Which lines below fall between the one containing "Tyr108Phe near target Leu14 and Met18." and the one containing "How does Leu106Phe, in"? Repeat them exactly, counting both of those lines, and add nothing else.

═══ ENTRIES SHOWN

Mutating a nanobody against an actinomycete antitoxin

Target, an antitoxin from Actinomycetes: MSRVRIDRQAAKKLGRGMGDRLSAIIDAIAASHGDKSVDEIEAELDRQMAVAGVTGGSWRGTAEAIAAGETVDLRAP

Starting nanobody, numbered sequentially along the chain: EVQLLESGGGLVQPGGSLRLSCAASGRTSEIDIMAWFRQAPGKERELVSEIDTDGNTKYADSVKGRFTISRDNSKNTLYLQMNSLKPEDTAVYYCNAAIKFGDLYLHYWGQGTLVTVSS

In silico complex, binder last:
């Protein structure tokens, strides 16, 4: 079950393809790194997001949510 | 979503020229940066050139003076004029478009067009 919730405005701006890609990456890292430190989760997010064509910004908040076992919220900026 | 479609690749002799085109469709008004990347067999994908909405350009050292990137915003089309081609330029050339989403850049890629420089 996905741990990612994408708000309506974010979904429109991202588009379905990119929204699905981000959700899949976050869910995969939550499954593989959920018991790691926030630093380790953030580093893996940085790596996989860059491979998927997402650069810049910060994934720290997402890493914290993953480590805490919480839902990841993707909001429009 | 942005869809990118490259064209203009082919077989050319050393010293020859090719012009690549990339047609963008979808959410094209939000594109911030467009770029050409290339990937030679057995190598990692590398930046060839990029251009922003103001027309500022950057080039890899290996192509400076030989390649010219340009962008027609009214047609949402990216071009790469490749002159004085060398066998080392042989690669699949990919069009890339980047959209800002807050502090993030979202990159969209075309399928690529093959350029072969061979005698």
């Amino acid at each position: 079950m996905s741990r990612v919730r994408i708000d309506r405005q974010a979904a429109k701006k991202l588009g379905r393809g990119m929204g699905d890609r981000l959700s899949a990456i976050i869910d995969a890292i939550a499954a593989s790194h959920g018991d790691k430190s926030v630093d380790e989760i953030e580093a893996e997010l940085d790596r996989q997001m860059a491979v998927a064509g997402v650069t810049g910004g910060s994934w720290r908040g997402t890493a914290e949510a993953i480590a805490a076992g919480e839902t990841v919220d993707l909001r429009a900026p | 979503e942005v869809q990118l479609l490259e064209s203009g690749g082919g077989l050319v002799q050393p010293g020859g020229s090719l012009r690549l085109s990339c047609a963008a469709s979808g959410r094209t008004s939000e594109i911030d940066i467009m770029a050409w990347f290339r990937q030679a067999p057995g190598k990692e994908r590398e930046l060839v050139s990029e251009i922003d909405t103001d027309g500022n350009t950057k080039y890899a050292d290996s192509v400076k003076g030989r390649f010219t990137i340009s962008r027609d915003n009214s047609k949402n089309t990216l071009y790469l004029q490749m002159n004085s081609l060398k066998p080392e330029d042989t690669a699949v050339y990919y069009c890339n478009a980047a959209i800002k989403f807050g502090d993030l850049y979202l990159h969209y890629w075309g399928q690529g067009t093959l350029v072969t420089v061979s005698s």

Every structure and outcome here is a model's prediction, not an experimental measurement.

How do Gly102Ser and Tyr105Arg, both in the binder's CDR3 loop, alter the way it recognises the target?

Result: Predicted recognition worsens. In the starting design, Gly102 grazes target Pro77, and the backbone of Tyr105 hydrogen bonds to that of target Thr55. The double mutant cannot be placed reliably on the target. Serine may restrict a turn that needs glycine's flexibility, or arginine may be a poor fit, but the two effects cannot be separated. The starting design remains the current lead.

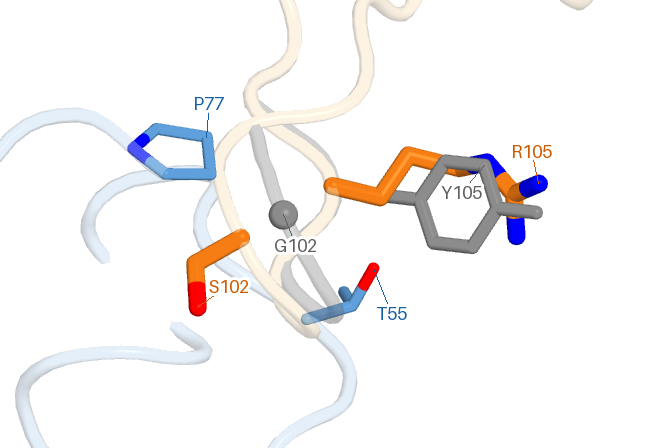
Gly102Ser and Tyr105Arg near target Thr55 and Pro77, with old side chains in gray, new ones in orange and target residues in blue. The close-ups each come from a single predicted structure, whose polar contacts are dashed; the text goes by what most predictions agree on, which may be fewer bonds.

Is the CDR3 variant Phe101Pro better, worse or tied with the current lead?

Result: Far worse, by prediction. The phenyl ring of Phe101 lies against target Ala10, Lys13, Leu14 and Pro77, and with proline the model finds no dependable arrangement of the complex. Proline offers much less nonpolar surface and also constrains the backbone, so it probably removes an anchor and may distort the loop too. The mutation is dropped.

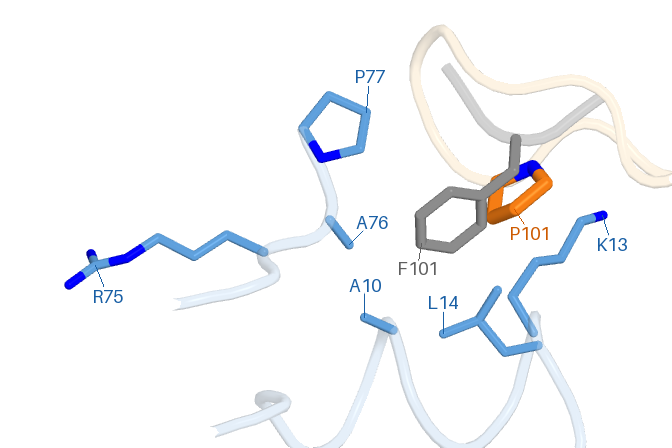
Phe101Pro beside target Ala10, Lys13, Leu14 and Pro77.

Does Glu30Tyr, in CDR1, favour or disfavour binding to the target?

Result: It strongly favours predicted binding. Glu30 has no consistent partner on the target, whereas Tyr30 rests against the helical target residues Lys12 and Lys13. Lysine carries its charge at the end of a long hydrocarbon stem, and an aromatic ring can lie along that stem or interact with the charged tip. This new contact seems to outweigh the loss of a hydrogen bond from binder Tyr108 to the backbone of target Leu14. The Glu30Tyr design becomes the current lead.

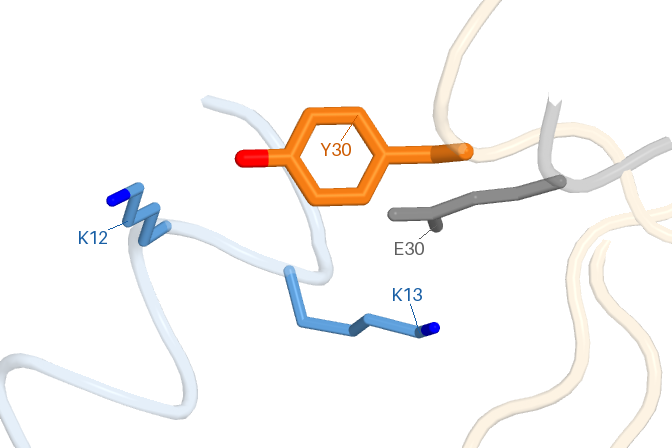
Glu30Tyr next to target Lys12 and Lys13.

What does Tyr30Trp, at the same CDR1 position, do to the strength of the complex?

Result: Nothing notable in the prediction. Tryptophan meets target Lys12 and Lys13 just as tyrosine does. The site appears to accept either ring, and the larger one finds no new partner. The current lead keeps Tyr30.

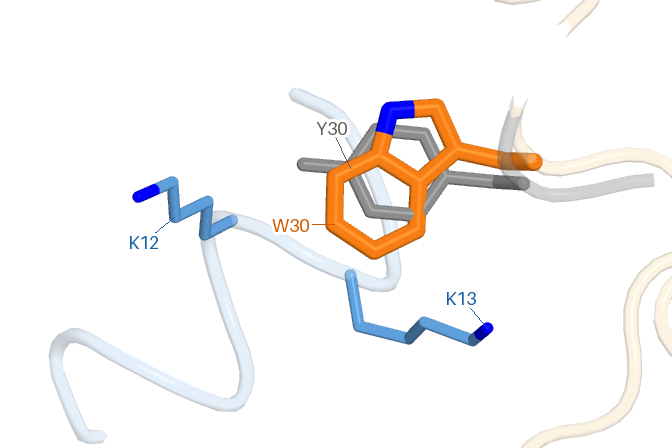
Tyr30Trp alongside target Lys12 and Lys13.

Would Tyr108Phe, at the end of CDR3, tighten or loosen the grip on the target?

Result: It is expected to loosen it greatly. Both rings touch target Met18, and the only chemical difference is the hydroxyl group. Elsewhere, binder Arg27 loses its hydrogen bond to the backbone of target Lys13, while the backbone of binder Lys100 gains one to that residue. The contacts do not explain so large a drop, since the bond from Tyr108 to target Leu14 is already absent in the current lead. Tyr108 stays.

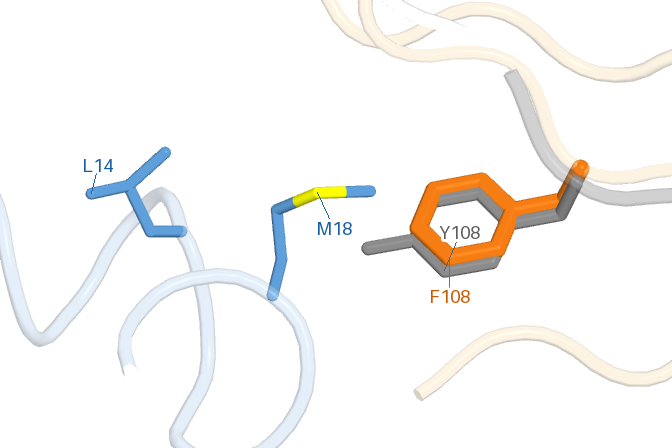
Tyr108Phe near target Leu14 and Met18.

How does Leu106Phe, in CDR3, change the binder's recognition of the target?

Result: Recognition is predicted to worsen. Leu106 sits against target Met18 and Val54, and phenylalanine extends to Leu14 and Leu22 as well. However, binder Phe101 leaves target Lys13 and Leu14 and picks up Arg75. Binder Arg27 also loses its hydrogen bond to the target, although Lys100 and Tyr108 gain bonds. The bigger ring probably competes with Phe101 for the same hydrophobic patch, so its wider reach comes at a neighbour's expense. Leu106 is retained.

══════

→ YOUR RESPONSE:
Tyr108Phe near target Leu14 and Met18.

How does Leu106Phe, in CDR3, change the binder's recognition of the target?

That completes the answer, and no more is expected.